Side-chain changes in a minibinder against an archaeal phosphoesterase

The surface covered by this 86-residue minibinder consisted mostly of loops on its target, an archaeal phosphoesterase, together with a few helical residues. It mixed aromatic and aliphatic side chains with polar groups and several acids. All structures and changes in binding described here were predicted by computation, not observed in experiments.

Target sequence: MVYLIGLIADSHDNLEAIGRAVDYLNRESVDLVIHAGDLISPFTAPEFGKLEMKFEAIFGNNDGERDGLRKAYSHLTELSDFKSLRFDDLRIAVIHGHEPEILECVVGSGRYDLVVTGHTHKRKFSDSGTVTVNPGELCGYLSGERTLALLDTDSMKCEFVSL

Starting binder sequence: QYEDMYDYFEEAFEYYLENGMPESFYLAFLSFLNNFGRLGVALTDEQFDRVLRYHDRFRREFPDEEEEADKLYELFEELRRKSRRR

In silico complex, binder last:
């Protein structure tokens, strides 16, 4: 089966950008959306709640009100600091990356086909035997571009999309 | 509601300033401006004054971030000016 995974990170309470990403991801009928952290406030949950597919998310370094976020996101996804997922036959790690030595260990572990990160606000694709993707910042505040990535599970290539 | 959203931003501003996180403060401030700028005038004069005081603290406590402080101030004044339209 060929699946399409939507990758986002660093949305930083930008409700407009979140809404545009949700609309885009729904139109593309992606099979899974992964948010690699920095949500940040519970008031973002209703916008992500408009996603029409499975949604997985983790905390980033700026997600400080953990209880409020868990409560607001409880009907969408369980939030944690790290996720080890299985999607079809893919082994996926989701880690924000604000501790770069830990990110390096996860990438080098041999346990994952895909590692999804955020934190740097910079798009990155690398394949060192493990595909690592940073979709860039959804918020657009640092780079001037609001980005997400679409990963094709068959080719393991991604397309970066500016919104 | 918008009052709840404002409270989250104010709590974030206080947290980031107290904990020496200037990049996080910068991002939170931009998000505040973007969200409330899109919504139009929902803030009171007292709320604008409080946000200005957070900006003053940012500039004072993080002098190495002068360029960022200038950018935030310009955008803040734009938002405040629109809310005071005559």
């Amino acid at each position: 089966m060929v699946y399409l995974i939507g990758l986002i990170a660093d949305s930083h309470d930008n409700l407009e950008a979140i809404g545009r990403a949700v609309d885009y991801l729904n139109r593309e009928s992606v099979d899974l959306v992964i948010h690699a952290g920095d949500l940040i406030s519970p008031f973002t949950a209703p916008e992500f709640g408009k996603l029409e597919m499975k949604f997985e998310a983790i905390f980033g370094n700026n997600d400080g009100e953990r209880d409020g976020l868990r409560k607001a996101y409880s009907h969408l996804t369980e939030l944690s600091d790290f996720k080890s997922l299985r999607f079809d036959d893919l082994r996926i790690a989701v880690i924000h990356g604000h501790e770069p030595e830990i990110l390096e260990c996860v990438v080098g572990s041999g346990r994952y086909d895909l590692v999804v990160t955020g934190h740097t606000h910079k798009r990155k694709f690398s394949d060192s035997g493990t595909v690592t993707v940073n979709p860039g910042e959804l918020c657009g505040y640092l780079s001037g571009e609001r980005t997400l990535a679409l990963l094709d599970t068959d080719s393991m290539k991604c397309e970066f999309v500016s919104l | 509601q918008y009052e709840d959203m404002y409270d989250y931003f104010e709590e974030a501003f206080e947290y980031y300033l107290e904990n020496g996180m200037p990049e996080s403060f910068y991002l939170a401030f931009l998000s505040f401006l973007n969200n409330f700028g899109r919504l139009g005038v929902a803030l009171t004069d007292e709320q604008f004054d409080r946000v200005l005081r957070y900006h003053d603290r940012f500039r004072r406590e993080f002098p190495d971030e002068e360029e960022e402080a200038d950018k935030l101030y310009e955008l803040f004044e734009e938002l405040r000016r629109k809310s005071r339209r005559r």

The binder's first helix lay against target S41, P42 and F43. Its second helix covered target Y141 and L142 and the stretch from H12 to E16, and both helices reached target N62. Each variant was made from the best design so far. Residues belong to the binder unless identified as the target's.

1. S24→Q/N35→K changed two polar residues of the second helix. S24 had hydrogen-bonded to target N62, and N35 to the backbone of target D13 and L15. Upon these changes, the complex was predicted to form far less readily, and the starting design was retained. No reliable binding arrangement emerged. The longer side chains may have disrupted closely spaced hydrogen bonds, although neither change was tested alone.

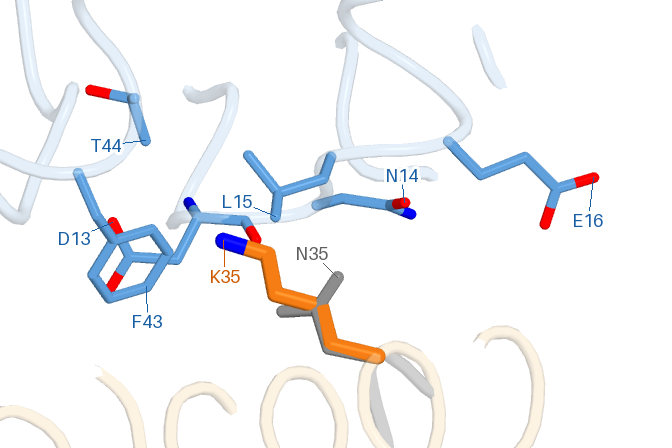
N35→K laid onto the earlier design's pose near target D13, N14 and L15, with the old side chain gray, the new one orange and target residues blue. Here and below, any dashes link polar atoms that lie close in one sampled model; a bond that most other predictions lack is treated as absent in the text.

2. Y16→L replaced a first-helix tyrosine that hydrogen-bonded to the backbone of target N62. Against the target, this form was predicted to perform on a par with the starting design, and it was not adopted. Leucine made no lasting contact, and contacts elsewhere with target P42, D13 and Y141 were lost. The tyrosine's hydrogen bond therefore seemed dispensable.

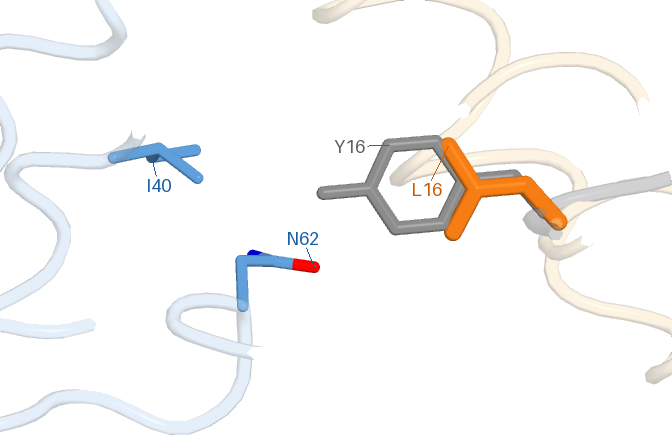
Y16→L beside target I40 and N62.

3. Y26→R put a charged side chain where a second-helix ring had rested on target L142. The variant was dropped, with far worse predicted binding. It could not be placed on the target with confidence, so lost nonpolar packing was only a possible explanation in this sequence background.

|---|

DIRECTIONS: Scan the preceding listing for the string "lost" and copy every line where it occurs.

SOLUTION TO THIS EXERCISE:
2. Y16→L replaced a first-helix tyrosine that hydrogen-bonded to the backbone of target N62. Against the target, this form was predicted to perform on a par with the starting design, and it was not adopted. Leucine made no lasting contact, and contacts elsewhere with target P42, D13 and Y141 were lost. The tyrosine's hydrogen bond therefore seemed dispensable.
3. Y26→R put a charged side chain where a second-helix ring had rested on target L142. The variant was dropped, with far worse predicted binding. It could not be placed on the target with confidence, so lost nonpolar packing was only a possible explanation in this sequence background.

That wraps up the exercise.